Esqueci da última vez que li um livro num final de semana, sem hora para parar e, mesmo assim, parando e relendo trechos em que a emoção supera a palavra e vice-versa. Na companhia de um bom charuto, ao ar livre, sem a preocupação de direcionar a fumaça para não importunar alguém, bem isso já faz séculos. Há quanto tempo não leio Thiago de Mello?

Andar na chuva, sem eira nem beira, pelo prazer de andar, desviar algumas poças e pisar em outras com força, com liberdade para assobiar “Singing in the rain”, desafinado de uma vez, é, apenas, tardia lembrança dissolvida com as pitangas colhidas após a chuva.

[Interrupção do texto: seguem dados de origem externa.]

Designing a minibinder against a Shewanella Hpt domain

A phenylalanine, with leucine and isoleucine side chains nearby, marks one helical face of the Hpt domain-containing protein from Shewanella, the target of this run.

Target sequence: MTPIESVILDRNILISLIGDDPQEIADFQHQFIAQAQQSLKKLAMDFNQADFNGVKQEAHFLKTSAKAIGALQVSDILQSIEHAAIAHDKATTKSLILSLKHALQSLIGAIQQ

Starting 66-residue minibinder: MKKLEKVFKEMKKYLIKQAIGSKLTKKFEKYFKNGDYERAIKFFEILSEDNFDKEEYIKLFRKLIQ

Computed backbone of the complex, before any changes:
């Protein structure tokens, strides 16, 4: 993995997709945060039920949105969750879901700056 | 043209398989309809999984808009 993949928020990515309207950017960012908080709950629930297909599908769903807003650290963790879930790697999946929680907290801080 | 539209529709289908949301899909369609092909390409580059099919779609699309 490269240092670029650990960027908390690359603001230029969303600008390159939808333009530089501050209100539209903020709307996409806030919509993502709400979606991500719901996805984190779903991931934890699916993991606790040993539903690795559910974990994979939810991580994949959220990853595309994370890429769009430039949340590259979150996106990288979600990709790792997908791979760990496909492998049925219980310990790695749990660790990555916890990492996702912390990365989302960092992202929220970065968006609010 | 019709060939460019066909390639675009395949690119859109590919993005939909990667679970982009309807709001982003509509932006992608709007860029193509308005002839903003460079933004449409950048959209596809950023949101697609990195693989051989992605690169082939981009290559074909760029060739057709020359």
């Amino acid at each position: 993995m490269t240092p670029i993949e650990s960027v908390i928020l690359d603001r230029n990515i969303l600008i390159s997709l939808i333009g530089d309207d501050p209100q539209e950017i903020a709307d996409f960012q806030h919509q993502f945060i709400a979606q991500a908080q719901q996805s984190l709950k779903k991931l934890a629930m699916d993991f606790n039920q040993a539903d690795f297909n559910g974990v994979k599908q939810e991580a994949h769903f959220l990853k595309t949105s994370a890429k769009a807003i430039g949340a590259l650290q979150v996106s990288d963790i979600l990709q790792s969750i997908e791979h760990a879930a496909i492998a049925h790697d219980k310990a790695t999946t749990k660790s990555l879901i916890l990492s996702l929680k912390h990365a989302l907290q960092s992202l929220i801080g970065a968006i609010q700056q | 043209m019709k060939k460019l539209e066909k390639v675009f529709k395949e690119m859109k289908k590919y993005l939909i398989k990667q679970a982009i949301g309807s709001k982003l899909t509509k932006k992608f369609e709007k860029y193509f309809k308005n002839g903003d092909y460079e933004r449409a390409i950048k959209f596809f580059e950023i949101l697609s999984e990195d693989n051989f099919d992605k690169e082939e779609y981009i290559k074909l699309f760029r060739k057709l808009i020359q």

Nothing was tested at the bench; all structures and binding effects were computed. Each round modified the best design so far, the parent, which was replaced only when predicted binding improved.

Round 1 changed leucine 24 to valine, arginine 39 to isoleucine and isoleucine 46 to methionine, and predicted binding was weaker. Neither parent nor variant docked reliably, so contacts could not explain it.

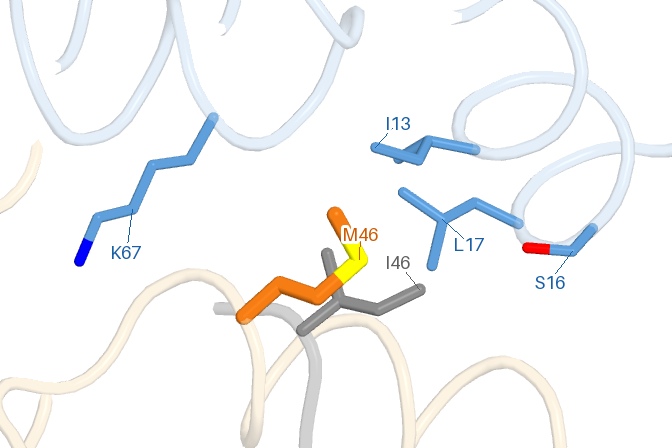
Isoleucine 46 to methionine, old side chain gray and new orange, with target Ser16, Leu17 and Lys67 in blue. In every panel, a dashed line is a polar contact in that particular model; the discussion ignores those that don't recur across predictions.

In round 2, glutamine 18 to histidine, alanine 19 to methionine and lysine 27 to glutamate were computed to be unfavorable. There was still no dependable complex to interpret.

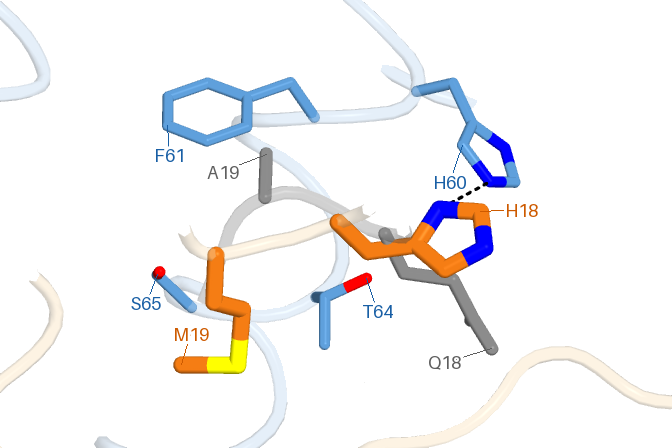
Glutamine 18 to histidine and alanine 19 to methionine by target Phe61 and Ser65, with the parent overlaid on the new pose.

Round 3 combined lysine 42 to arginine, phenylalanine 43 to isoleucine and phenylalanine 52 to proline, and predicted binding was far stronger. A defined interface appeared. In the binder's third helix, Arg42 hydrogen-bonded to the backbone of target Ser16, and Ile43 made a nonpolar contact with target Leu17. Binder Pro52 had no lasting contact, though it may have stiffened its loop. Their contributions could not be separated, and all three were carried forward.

Há quanto tempo não pesco lá longe, no mar, extasiado com as ondas arredondadas e com o sol a desenhar mosaicos de espelhos e estrelas na água e se vier um peixe, tudo bem. Sentar sozinho na praia, ao amanhecer, e deixar o pensamento ser o único dono de meu pensamento, por que nunca mais?

Quando foi a última vez que ouvi música sem me preocupar em entender, apenas deixando que o corpo e a alma absorvessem a beleza e a harmonia?

Qual o dia em que li o último poema definitivo? Em que pretérito escrevi o último que me fez doer a garganta enquanto escrevia?

Quando foi que parei tudo para falar de igual para igual com Deus e tive a impressão que ele tinha tempo pra mim?

Em que prateleira do passado estão as antigas trilhas que abri em passeios de bicicleta, com medo dos cachorros que nunca se sabe o que farão?

Há quanto tempo não sento em aeroporto para observar as pessoas e tentar adivinhar quem são, de onde vêm, o que fazem, o que pensam e crio uma história para cada um?

Tudo faz tanto tempo que tenho medo de que nunca tenha acontecido.